Ederle's feat made headlines around the world. She was honored in New York City with a ticker-tape parade, and invited to the White House to meet President Calvin Coolidge, who called her "America's best girl." Nicknamed "Miss What-For," she did a stint in vaudeville and earned a reported $2,000 a week for it. She accepted the numerous speaking engagements that came her way, but turned down the countless marriage proposals that even inspired a popular song.

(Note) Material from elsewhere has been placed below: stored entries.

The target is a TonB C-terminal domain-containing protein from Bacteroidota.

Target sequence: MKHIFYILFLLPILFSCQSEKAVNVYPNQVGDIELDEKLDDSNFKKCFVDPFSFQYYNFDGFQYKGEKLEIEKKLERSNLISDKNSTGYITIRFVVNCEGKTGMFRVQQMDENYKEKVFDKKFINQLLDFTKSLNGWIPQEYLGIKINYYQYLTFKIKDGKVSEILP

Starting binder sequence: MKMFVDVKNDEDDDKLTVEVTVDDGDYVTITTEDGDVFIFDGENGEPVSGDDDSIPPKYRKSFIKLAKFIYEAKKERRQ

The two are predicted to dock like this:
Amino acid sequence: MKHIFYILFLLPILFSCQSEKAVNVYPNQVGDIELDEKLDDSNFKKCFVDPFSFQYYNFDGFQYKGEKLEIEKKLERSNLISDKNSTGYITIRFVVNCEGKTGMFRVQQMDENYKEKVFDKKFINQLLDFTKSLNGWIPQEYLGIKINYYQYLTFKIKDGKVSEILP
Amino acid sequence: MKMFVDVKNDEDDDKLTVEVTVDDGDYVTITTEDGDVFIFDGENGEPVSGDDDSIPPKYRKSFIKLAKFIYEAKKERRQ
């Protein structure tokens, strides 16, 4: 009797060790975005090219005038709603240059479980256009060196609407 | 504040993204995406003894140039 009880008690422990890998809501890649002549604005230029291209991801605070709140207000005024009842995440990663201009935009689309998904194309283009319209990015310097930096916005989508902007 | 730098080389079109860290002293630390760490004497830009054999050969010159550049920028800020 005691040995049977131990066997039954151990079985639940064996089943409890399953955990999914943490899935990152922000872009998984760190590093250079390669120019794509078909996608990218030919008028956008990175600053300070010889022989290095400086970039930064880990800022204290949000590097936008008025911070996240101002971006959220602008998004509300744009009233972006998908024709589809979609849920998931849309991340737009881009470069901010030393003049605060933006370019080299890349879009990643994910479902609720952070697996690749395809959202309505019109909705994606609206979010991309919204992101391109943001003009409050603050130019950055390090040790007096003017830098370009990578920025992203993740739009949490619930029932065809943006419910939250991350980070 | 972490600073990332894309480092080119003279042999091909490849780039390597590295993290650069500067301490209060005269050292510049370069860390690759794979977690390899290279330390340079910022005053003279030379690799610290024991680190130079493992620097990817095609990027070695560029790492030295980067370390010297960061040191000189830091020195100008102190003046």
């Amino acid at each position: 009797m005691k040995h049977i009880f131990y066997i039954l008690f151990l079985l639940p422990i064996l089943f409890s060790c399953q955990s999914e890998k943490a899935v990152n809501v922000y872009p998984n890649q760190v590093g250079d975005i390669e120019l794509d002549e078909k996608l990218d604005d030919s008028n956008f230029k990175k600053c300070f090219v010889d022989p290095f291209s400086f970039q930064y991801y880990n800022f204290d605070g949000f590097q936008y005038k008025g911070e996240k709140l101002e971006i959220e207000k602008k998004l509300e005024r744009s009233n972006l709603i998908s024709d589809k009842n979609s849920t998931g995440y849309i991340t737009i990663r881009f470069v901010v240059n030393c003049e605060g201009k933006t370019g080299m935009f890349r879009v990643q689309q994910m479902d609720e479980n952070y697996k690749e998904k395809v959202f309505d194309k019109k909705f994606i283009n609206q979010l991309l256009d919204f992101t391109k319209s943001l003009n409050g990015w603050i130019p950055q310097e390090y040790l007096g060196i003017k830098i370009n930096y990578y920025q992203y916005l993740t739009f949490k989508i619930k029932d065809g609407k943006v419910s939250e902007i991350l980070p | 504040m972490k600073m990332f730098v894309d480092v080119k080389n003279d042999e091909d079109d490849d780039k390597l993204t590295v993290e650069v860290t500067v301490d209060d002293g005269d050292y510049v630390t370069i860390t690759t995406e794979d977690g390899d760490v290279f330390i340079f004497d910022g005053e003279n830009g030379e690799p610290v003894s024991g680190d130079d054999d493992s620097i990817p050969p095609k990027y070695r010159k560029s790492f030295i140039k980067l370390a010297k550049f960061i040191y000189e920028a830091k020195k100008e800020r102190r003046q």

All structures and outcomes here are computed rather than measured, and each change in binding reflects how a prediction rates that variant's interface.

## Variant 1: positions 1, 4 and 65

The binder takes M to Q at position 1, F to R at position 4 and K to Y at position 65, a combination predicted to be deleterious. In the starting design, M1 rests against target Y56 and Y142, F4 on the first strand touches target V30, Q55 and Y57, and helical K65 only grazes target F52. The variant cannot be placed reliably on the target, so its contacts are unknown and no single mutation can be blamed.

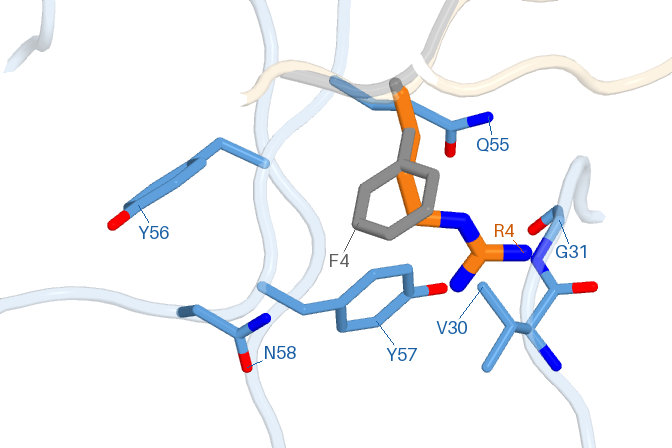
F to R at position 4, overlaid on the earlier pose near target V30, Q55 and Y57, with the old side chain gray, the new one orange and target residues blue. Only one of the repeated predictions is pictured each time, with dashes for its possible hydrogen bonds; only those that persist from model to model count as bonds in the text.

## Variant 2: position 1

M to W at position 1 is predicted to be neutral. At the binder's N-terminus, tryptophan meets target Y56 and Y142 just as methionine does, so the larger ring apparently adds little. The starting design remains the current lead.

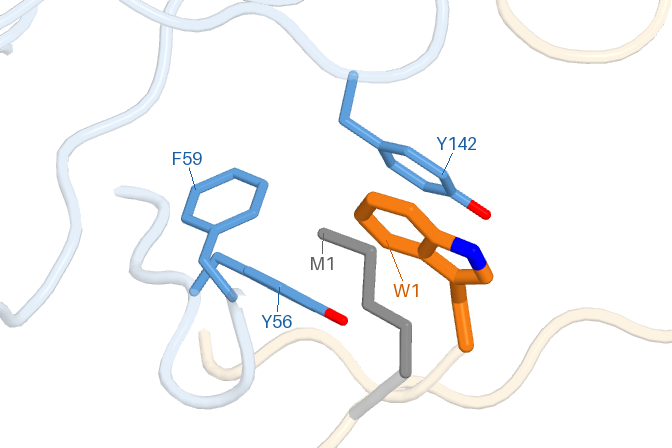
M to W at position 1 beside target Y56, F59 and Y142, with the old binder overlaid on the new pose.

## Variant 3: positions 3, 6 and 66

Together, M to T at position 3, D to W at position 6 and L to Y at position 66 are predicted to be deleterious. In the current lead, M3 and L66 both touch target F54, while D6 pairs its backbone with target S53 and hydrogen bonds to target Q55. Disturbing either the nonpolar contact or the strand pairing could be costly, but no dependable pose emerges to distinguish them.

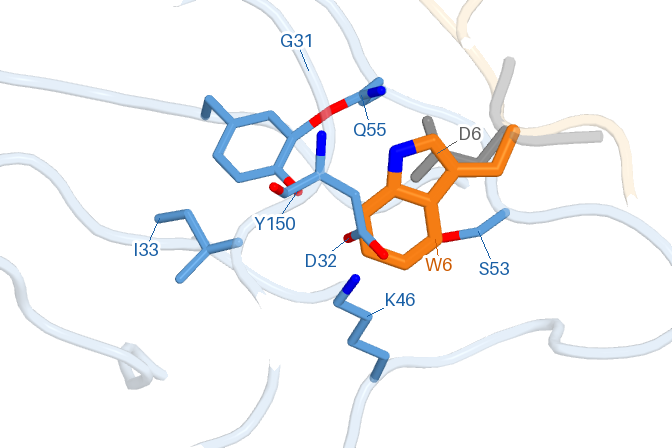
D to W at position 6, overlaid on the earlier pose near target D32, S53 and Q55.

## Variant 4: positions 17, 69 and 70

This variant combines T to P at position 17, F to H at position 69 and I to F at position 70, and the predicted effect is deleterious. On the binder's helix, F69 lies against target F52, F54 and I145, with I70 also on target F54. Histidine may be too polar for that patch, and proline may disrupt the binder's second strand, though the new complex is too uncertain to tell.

True to her doctors' predictions, Ederle's hearing worsened, and she faded from the public eye after appearing at the 1939 World's Fair in New York. During World War II she worked at LaGuardia airport as an aircraft instrument inspector, and taught deaf children to swim at a New York City school for the hard of hearing. She lived in Flushing, Queens, for many years, and spent her last seven in a New Jersey nursing home. She died at the age of 98 on November 30, 2003. Her record English Channel time stood until 1950, when another American woman, Florence Chadwick, bested it. Though she was a major celebrity for a few years after her 1926 feat, Ederle was modest about it, saying only when she arrived in Kent, "I knew it could be done," according to the Times of London.
Sources
Chicago Tribune, December 1, 2003, sec. 1, p. 11.
Independent (London), December 2, 2003, p. 18.
Los Angeles Times, December 1, 2003, p. B9.
New York Times, December 1, 2003, p. A23.
Times (London), December 2, 2003, p. 33.
Washington Post, December 3, 2003, p. B6.